Like so many other things, the pandemic completely disrupted those social outings, but at no point did I ever miss getting on the train and going into an office every day… until I suddenly did. Kind of.

At the beginning of 2023, I decided I was going to make an effort to get into the City at least once a month, combining a work meeting of any kind with a social outing — whether an afternoon coffee, happy hour drink, or even a Mets game. It worked for a few months, more or less, but for a variety of reasons, Spring came and it became too easy to do pretty much anything but get on the train.

Last month, I attended my first in-person conference since February 2020, and it was a surprisingly pleasant experience. I met a few new people, bumped into a few others I hadn’t seen in years, and a few more I’d seen sporadically throughout the pandemic. Afterwards, I had coffee with another friend, and was on the 4:52 train heading home with a vague feeling of loss.

Over the years, I’ve made a few good friends at various jobs — too often bonding over corporate bullshit, but occasionally making deeper connections that stuck even after the job was in the rearview mirror. Slack and Zoom can help maintain existing connections — and I’m surprisingly fond of my current colleagues I’ve still yet to meet in person after 3+ years — but it’s definitely not the same as engaging and bonding over time in person.  If social networks are considered soft connections, Slack connections are at least another step removed from there.

It would take a lot for me to give up the many conveniences of working from home — and I can’t imagine ever going into any office five days a week again, even if that office was walking distance from my house — but I can’t ignore the lack of social engagement being a bigger deal than I used to think it was. With Daylight Savings Time over and another cold Winter on the way, I’m going to have to make a concerted effort to be social again, and as much as possible, keep it separate from work-related activities.

PS: If I schedule something with you, don’t let me bail without a good excuse!

3 thoughts on “I don’t miss the office, I miss the people…

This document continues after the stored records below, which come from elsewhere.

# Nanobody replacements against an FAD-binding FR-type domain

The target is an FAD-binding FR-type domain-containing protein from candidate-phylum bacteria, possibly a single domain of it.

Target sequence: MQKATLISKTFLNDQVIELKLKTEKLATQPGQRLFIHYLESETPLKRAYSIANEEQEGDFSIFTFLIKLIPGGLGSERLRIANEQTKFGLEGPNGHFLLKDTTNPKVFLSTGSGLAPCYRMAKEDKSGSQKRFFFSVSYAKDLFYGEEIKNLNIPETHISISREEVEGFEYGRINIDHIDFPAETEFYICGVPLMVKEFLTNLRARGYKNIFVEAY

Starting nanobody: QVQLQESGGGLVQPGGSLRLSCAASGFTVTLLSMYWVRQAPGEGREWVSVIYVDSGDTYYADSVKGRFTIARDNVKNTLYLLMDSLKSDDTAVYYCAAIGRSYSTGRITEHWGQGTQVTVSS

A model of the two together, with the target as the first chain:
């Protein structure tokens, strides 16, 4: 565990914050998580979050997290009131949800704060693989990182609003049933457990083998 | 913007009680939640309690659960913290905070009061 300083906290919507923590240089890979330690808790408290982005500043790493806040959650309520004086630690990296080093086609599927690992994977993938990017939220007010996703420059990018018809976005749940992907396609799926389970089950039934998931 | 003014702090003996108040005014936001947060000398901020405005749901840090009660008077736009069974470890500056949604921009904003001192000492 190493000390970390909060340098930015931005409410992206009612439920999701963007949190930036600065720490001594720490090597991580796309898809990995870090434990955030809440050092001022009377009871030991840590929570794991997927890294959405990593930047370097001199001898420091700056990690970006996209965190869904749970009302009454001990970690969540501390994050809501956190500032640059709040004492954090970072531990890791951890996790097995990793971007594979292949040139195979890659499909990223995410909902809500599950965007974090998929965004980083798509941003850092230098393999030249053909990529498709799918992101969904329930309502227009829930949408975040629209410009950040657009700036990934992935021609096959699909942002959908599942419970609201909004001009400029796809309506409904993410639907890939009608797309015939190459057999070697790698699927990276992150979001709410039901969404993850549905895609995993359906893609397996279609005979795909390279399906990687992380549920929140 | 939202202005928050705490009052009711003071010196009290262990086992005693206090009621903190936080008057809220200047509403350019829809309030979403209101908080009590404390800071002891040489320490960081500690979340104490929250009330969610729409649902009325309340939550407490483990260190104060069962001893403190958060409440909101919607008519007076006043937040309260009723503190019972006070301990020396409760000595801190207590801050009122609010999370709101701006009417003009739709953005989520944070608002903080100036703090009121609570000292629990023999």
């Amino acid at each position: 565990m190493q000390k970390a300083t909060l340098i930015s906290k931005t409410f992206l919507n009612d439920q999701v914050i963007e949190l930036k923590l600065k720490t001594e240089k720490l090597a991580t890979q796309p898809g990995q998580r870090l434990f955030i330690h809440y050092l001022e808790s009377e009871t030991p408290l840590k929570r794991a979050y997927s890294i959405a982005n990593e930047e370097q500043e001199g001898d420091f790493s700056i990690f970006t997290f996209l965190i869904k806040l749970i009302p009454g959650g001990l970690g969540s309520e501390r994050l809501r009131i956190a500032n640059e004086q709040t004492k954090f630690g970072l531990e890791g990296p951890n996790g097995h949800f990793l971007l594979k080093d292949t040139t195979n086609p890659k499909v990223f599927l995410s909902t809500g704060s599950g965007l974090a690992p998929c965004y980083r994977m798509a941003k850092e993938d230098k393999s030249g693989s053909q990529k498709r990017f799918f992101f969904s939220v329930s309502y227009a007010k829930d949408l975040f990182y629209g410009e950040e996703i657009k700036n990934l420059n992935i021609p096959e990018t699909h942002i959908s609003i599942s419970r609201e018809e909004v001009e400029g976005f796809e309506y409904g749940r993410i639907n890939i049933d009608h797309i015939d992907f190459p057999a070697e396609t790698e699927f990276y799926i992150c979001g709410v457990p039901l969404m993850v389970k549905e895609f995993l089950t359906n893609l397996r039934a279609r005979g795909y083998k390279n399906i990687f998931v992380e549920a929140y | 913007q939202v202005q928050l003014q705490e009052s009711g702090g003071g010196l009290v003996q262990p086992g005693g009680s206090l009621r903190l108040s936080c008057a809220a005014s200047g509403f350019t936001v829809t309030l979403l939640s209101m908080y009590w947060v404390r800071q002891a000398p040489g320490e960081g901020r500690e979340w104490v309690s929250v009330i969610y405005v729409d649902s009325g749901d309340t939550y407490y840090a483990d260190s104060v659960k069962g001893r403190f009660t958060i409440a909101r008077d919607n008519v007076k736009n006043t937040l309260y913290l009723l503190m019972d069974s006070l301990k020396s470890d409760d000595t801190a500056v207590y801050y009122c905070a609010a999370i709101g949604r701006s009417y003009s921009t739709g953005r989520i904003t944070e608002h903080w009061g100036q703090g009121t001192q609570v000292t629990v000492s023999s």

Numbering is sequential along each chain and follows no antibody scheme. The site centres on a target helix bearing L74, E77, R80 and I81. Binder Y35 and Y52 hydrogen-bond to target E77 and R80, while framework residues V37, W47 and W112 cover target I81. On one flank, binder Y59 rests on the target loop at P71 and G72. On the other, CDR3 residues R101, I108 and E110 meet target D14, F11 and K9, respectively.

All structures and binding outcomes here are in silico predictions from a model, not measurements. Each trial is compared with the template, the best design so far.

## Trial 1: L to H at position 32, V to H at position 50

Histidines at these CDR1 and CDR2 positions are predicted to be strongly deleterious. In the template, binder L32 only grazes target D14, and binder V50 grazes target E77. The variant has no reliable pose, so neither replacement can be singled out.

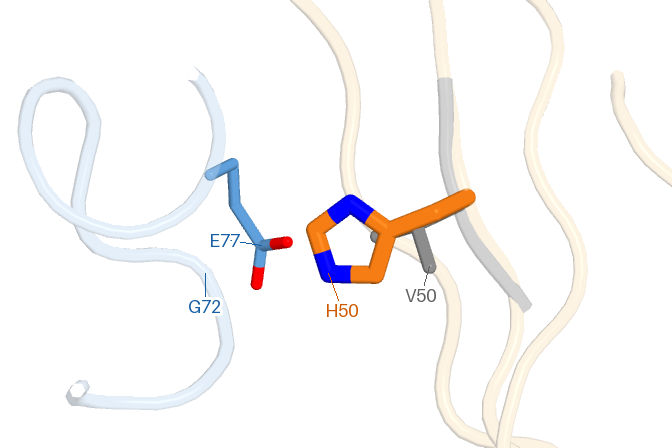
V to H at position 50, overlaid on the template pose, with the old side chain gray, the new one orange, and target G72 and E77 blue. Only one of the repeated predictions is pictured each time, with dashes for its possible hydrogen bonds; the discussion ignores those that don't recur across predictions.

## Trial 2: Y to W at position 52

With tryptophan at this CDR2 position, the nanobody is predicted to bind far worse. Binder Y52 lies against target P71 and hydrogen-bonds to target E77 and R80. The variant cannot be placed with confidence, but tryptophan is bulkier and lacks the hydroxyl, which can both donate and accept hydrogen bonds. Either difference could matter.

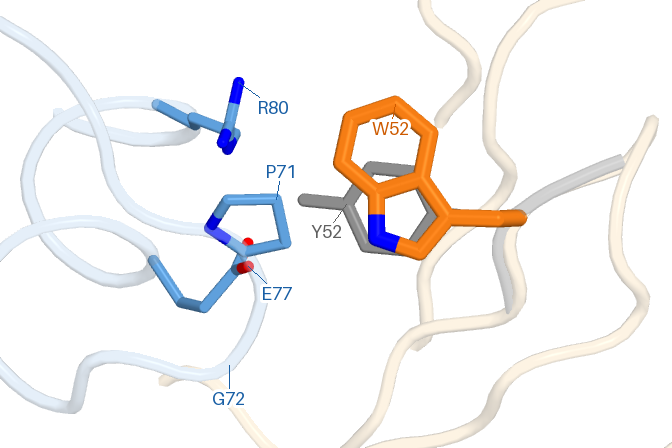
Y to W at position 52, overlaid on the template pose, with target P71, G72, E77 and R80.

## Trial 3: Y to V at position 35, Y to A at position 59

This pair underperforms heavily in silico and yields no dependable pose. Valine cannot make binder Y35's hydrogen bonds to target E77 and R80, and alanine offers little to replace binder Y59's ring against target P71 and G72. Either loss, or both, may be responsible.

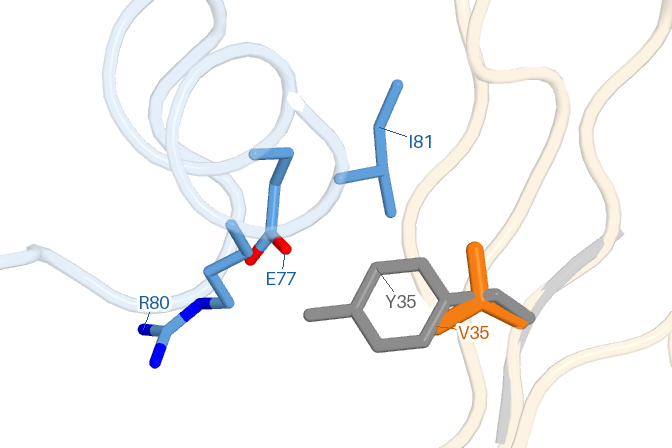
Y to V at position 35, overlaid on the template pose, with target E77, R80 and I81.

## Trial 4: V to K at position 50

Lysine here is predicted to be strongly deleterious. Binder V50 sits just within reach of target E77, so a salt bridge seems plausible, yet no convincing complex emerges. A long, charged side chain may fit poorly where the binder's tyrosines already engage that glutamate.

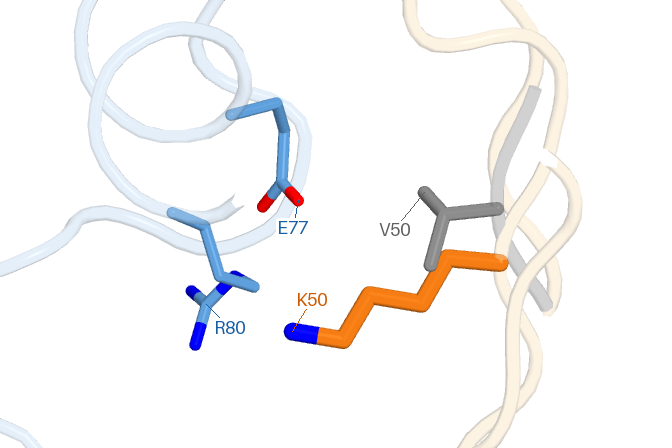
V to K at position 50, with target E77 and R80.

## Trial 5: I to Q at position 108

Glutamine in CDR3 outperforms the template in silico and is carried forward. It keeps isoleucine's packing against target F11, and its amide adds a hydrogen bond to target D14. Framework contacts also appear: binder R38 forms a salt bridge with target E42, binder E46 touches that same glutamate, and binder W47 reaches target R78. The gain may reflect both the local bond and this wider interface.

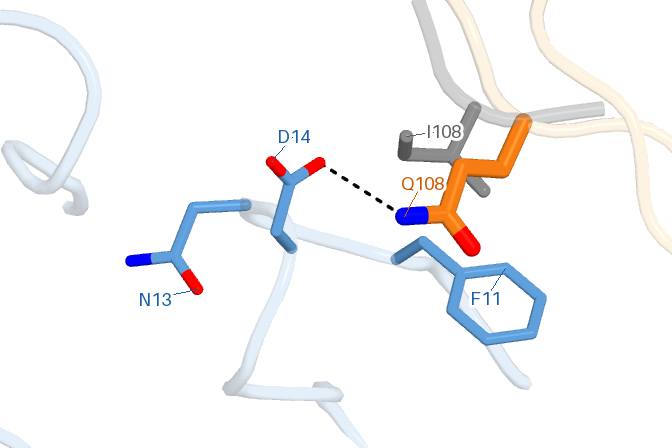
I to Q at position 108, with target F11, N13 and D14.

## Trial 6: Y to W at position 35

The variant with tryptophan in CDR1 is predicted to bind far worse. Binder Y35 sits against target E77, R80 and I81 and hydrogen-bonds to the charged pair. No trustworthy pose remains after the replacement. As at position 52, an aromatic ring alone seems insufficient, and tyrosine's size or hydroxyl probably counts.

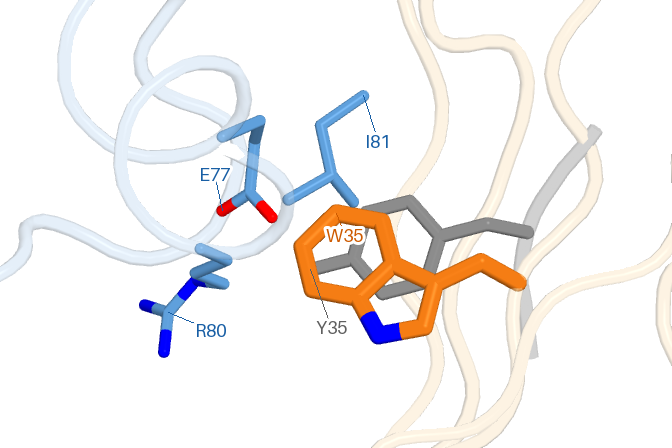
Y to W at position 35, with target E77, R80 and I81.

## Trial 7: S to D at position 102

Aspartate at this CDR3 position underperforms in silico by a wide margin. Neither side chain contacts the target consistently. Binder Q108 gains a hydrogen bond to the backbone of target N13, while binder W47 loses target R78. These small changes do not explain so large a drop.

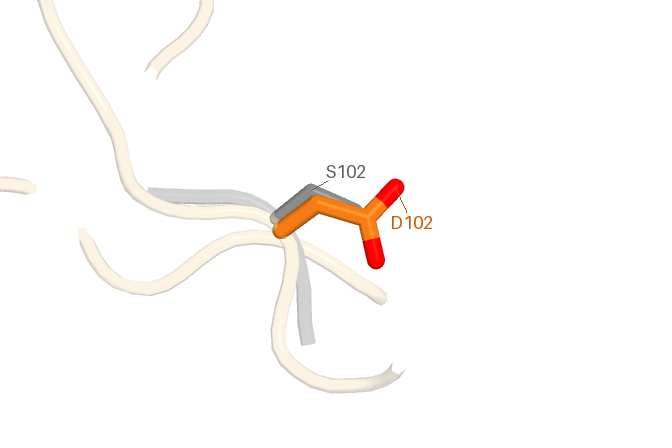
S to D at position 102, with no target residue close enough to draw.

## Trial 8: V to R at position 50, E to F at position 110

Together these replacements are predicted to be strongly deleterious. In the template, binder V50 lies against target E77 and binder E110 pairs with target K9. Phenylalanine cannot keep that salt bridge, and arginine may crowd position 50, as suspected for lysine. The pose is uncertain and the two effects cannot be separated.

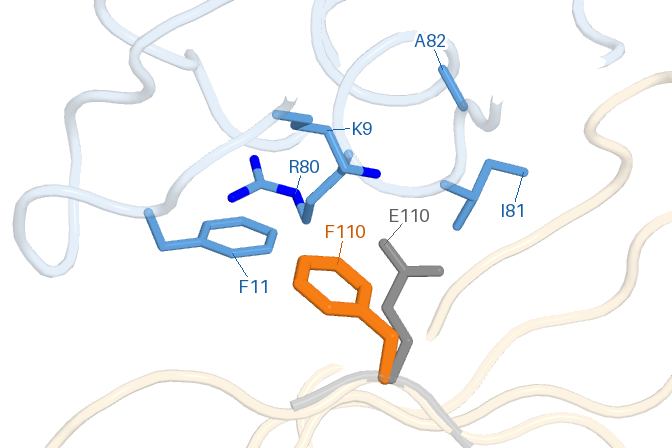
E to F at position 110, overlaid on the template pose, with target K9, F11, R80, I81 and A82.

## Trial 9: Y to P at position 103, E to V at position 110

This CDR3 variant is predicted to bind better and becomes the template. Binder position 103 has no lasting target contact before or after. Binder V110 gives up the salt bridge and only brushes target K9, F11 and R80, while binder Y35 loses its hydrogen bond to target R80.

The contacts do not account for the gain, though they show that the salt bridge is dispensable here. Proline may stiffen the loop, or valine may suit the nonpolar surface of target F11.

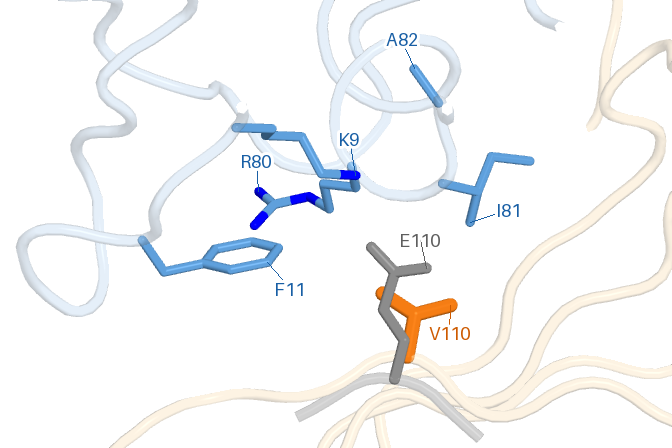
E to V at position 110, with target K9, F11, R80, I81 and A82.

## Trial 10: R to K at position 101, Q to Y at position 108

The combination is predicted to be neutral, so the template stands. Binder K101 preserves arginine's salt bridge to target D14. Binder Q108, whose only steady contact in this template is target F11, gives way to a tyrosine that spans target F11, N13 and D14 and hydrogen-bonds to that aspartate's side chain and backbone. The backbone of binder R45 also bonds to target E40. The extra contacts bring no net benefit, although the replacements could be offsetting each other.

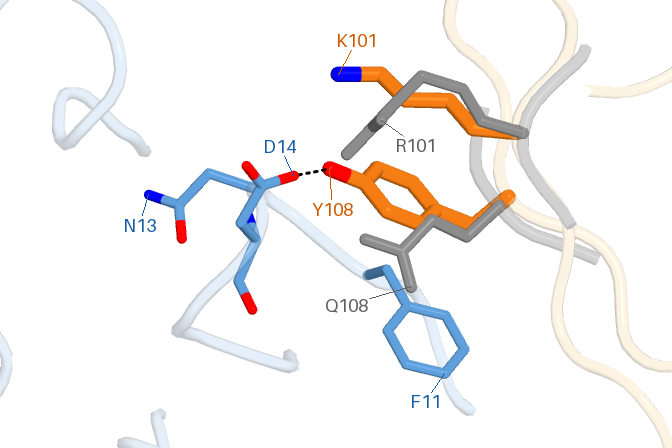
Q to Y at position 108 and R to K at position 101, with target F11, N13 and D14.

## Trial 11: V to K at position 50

  1. As a professional video editor, I’ve found WFH completely isolating, socially and professionally. I can’t say I haven’t had a few depressive episodes and breakdowns every few months. I’m not advocating for a complete return to office, but I desperately need a hybrid situation.

    1. It’s a tough balance, especially if you’re not ready to accept COVID as an unavoidable inevitability. I’m not as careful as I’d like to be, but I’m also not ready to live like it’s 2019 again. The vast majority of my friends are in NYC, so even though I’m only 30 minutes from Penn Station, it makes things even tougher as every outing is basically a roll of the exposure dice.